In 2012, after the explosive success of the song “Chupi Chupi” by Osmani García, the Cuban Institute of Music announced that it would ban all reggaetón from Cuban airwaves. The president of the institute, Orlando Vistel, announced in an interview with the Communist Party newspaper Granma that “vulgar, banal and mediocre expressions” in “foreign trends that violate the most fundamental ethical principles” would be banned from the island, citing reggaetón as “more notorious” than other genres for challenging the ethics of the murderous Castro regime. The ban affected broadcasts as well as the ability of artists to organize concerts and book venues.
In the interview, Vistel implied that the problem with reggaetón was that the Castro regime did not control it, and it was more popular than the music it did. “Son and salsa, jazz and rumba … receive great international recognition. That is the reality of Cuban music and Cuban musicians,” he asserted.
Only one sector of the population has escaped the government crackdown on reggaetón: members of the Castro family. Dictator Raúl Castro’s grandson Raúl Guillermo “The Crab” Rodríguez Castro, in particular, has become a reviled social media personality after his appearance on stage at a concert by Cuban reggaetón stars Gente de Zona. The city of Miami revoked the key to the city presented to the internationally-acclaimed group following their tolerance of the presence of a Castro at their concert.
Three years after banning everyone but the Castro family from listening to reggaetón, in a panel discussion covered in Granma, government officials lamented that censorship had failed. “Who is paying attention to traditional groups, so little reflected in our media?” one official argued. “Anybody would think that our national dance is reggaetón.”
The censorship failed because, much like in North Korea, Cubans use USB flash drives (known in Cuba as “paquetes,” or packages) to share cultural material the government banned. “As a form of civilian insurgency, portable speakers and other electronics flood the streets, [supermarket] lines, farmer’s markets, businesses … and public transport,” Cubanet explains in an article published Tuesday.

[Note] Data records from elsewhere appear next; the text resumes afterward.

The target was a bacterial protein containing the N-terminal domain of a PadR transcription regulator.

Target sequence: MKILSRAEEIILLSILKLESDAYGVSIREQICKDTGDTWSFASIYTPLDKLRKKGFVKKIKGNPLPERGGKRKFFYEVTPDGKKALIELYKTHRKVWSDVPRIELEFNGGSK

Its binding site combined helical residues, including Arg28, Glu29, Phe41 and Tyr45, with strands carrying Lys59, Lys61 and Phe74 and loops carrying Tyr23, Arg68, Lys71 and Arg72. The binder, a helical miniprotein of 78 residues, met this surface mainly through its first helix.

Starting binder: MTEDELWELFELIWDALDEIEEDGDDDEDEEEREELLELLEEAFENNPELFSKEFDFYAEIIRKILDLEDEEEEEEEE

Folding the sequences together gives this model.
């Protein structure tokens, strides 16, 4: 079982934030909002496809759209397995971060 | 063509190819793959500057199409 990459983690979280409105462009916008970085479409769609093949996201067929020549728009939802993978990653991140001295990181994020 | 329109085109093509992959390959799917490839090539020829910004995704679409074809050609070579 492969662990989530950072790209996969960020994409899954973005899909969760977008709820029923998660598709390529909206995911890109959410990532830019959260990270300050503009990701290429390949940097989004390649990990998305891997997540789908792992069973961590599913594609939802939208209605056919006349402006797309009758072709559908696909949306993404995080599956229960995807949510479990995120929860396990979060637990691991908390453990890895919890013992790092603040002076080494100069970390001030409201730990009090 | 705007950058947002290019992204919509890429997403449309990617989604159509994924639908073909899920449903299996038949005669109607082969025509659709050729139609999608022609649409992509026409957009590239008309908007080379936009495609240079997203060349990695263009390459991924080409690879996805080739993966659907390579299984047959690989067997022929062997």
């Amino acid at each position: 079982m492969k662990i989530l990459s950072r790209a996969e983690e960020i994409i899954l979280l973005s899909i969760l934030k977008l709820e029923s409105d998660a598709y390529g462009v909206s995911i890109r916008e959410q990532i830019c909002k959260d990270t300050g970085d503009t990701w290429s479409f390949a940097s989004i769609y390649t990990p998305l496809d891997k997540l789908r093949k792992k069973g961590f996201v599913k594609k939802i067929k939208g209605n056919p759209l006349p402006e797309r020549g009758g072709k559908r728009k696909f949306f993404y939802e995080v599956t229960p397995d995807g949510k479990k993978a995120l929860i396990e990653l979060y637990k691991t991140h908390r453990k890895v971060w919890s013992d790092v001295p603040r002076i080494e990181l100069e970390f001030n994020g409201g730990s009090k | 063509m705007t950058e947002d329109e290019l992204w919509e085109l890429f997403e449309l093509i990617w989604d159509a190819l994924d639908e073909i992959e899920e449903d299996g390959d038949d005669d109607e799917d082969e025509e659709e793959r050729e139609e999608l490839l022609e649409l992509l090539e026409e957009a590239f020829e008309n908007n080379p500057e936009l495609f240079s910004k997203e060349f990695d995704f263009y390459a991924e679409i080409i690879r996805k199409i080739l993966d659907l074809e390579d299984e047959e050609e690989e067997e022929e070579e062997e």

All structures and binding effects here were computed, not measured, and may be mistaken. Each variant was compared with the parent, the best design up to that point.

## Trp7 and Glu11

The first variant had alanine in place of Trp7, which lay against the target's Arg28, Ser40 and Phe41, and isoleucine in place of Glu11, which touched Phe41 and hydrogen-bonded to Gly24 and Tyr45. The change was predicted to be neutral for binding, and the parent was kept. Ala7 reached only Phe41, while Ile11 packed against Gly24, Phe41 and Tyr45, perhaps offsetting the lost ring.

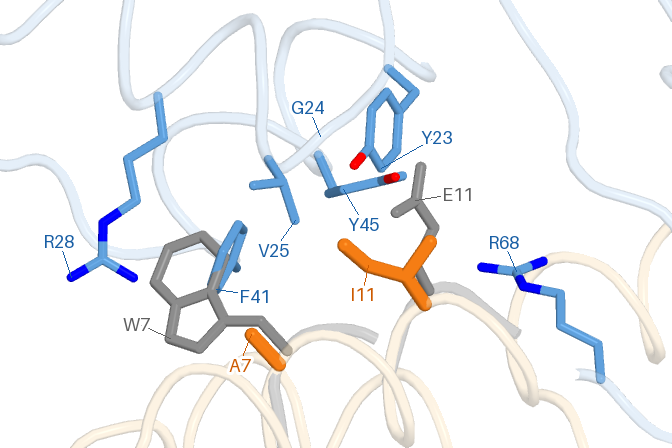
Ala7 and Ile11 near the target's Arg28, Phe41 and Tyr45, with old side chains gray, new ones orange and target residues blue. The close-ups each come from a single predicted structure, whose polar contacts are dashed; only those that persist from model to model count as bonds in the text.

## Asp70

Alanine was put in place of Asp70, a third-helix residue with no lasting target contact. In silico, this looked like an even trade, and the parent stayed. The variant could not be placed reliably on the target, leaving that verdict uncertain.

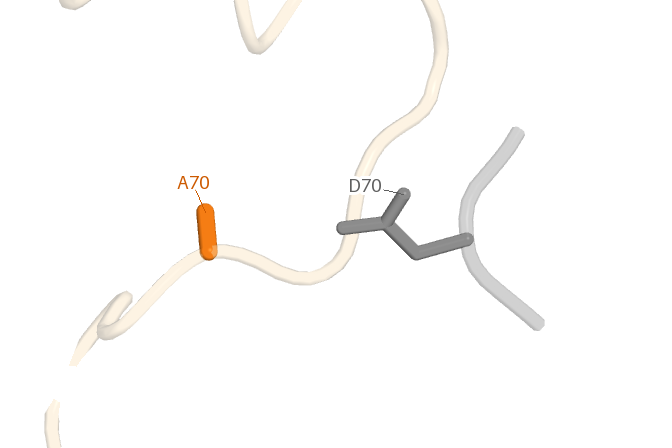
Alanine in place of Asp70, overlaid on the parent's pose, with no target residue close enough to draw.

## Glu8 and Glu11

Most are blasting reggaetón.
Yomil y el Dany, featured on the banned song “Música Vital,” became famous after their singles became a staple on the most popular “paquetes” on the streets on Havana. They have nonetheless faced continued censorship.

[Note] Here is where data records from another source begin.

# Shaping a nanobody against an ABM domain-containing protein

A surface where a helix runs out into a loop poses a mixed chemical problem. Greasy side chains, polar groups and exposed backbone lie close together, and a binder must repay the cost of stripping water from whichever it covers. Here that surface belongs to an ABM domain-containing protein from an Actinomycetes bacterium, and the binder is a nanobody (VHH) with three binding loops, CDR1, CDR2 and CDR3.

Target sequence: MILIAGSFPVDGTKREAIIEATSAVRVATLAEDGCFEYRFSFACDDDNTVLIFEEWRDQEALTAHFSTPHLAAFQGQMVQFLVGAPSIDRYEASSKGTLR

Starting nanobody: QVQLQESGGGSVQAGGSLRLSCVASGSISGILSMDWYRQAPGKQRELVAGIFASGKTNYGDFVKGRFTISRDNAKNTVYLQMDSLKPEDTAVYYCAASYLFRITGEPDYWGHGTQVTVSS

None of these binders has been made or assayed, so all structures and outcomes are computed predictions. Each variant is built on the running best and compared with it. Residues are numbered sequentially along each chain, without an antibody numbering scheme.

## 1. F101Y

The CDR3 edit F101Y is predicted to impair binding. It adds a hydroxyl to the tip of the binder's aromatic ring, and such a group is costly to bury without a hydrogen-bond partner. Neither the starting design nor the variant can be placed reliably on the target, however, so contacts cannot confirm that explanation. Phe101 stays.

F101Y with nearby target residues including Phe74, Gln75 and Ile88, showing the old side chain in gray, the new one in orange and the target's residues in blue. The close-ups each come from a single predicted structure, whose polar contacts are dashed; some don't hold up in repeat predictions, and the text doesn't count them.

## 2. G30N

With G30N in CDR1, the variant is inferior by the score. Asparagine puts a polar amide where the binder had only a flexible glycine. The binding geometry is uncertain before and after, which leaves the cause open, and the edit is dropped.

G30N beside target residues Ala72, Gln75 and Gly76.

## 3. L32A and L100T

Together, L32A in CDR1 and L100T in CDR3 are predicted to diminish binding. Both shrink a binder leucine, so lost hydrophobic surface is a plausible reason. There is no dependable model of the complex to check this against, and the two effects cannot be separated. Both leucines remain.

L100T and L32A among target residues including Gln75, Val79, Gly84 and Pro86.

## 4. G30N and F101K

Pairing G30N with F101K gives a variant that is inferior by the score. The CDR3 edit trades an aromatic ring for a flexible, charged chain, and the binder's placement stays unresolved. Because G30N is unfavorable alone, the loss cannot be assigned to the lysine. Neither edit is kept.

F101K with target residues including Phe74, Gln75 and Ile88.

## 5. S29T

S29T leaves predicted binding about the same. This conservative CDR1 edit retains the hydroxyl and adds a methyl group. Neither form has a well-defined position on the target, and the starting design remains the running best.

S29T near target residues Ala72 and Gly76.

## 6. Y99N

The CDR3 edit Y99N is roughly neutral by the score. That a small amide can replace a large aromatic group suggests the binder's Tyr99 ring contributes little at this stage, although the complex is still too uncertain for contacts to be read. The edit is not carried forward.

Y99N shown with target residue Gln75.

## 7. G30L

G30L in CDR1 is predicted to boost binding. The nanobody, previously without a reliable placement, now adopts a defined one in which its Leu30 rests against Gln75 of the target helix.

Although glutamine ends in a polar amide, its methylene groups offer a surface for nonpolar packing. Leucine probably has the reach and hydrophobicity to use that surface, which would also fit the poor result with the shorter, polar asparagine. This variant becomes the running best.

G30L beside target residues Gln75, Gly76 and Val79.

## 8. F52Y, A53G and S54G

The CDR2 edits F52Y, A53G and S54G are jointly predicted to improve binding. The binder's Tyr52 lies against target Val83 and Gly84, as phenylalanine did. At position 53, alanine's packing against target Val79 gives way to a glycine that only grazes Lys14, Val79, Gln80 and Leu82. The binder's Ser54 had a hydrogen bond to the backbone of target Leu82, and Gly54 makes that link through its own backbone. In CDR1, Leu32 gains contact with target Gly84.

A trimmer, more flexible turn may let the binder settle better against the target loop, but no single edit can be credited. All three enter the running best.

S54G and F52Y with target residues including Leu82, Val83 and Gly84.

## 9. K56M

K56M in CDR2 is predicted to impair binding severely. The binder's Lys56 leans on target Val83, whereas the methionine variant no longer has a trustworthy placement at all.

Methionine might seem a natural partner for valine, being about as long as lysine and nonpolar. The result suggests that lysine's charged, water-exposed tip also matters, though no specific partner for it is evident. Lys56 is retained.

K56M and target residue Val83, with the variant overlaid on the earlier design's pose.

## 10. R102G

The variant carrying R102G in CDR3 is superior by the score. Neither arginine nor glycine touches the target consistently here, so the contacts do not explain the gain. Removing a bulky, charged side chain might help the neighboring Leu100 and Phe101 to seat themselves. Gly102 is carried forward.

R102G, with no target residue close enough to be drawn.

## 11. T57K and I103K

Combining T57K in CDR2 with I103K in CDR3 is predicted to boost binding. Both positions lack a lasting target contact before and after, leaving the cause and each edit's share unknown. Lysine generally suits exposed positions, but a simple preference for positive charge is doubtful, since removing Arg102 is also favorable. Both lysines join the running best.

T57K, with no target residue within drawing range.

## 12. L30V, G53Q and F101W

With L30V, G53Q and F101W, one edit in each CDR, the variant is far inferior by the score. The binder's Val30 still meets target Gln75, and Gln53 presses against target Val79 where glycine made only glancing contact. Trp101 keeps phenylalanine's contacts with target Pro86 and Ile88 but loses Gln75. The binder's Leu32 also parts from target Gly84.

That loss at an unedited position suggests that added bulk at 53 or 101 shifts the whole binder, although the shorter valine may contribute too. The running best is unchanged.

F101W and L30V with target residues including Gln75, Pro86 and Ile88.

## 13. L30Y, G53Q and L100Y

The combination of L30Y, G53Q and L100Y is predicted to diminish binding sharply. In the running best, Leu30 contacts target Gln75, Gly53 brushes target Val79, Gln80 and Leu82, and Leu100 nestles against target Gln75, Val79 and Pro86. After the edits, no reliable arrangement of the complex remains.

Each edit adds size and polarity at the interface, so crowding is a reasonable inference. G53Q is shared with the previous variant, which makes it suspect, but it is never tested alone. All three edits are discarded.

“I have had conversations to defend us and defend the genre with the president of the Music Institute, I have gone to the Ministry of Culture thousands of times to ask for an interview, and for someone to give me a logical explanation,” a frustrated Yomil told an interviewer in December.
While the reggaetón group has faced government repression, the banning of “Música Vital” is particularly baffling because of the presence of Portuondo, precisely the sort of musician Havana imposes on the general population. Portuondo made her name as a vocalist in Buena Vista Social Club, a Cuban musical ensemble made up of older communists famous for, among other things, songs about the greatness of mass murderer Ernesto “Che” Guevara.

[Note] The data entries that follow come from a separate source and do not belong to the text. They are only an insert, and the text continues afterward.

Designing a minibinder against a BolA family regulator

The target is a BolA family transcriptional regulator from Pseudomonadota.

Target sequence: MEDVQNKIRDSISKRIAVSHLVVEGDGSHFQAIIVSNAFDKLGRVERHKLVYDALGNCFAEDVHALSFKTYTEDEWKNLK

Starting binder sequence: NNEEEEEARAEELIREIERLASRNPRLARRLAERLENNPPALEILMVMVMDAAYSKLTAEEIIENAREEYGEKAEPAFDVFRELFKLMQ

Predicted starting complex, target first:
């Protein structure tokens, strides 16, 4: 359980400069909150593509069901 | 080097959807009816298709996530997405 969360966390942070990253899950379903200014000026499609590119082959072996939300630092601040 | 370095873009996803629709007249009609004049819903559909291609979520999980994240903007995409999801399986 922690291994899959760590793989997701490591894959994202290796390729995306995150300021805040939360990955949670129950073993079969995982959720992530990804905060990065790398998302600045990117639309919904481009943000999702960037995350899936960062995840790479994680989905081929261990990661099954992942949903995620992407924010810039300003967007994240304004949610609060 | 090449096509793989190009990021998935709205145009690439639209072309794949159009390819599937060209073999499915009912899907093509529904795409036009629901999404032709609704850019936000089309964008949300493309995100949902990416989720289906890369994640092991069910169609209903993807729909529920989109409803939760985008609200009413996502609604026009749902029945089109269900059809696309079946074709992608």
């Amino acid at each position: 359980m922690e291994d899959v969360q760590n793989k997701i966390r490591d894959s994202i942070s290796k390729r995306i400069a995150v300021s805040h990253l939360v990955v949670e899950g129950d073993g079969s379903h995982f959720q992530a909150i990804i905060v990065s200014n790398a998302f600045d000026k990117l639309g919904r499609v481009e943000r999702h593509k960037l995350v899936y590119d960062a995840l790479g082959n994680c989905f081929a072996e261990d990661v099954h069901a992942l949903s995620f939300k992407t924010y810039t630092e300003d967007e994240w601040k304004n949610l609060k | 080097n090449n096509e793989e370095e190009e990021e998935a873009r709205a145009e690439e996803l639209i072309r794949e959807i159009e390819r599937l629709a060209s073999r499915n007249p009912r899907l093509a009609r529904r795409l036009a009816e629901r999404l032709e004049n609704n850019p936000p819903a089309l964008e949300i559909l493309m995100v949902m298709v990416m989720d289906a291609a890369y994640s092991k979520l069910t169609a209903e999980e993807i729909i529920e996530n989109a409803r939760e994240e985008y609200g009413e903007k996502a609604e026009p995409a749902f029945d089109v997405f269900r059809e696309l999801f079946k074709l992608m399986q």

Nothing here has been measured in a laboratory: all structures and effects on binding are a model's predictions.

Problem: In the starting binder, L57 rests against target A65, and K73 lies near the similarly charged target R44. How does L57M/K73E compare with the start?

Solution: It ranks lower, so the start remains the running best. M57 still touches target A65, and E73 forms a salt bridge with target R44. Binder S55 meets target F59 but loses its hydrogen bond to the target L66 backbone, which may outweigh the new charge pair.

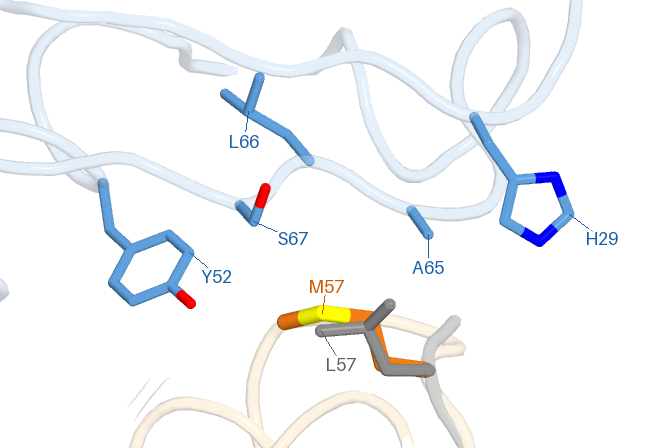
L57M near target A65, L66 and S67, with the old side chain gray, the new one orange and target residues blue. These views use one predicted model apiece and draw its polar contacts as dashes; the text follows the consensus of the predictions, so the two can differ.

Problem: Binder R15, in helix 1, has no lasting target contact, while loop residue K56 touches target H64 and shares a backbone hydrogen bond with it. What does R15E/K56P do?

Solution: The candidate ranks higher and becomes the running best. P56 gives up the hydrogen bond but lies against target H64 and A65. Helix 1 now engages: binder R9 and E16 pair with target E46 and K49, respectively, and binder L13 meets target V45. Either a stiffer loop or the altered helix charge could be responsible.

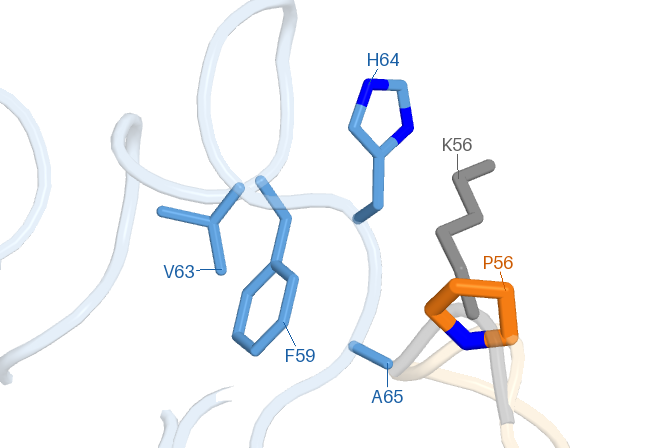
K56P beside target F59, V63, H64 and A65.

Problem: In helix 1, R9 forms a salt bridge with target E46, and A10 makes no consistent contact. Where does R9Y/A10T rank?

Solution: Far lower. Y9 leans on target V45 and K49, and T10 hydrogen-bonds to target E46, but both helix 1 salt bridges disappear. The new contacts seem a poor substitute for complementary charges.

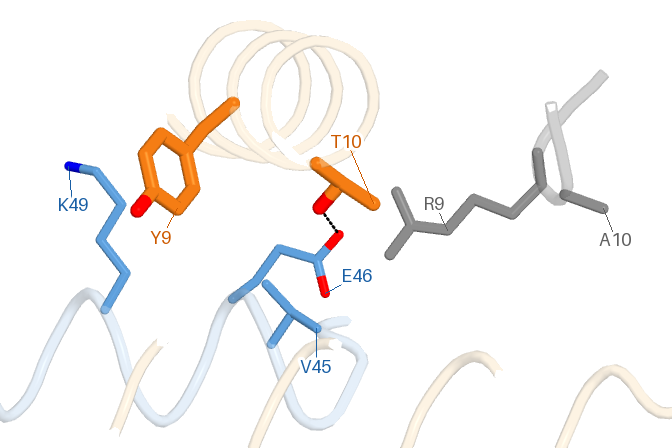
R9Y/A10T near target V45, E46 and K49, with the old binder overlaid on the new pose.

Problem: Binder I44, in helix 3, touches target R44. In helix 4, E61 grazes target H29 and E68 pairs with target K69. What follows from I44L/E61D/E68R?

Portuondo has not commented publicly on the ban.
Buena Fe, the other musical act on the song, has also praised the Castro regime. Following his death, a member of the group issued a statement on social media reading, “Eternal glory to Fidel! Open the doors of history! They could not stop him when he was flesh and bone, now he is invincible.”
The Cuban government has not officially remarked on the ban either, or provided a public explanation. Officials have also not denied that the song will no longer play on state television and radio, the only legal media in the country.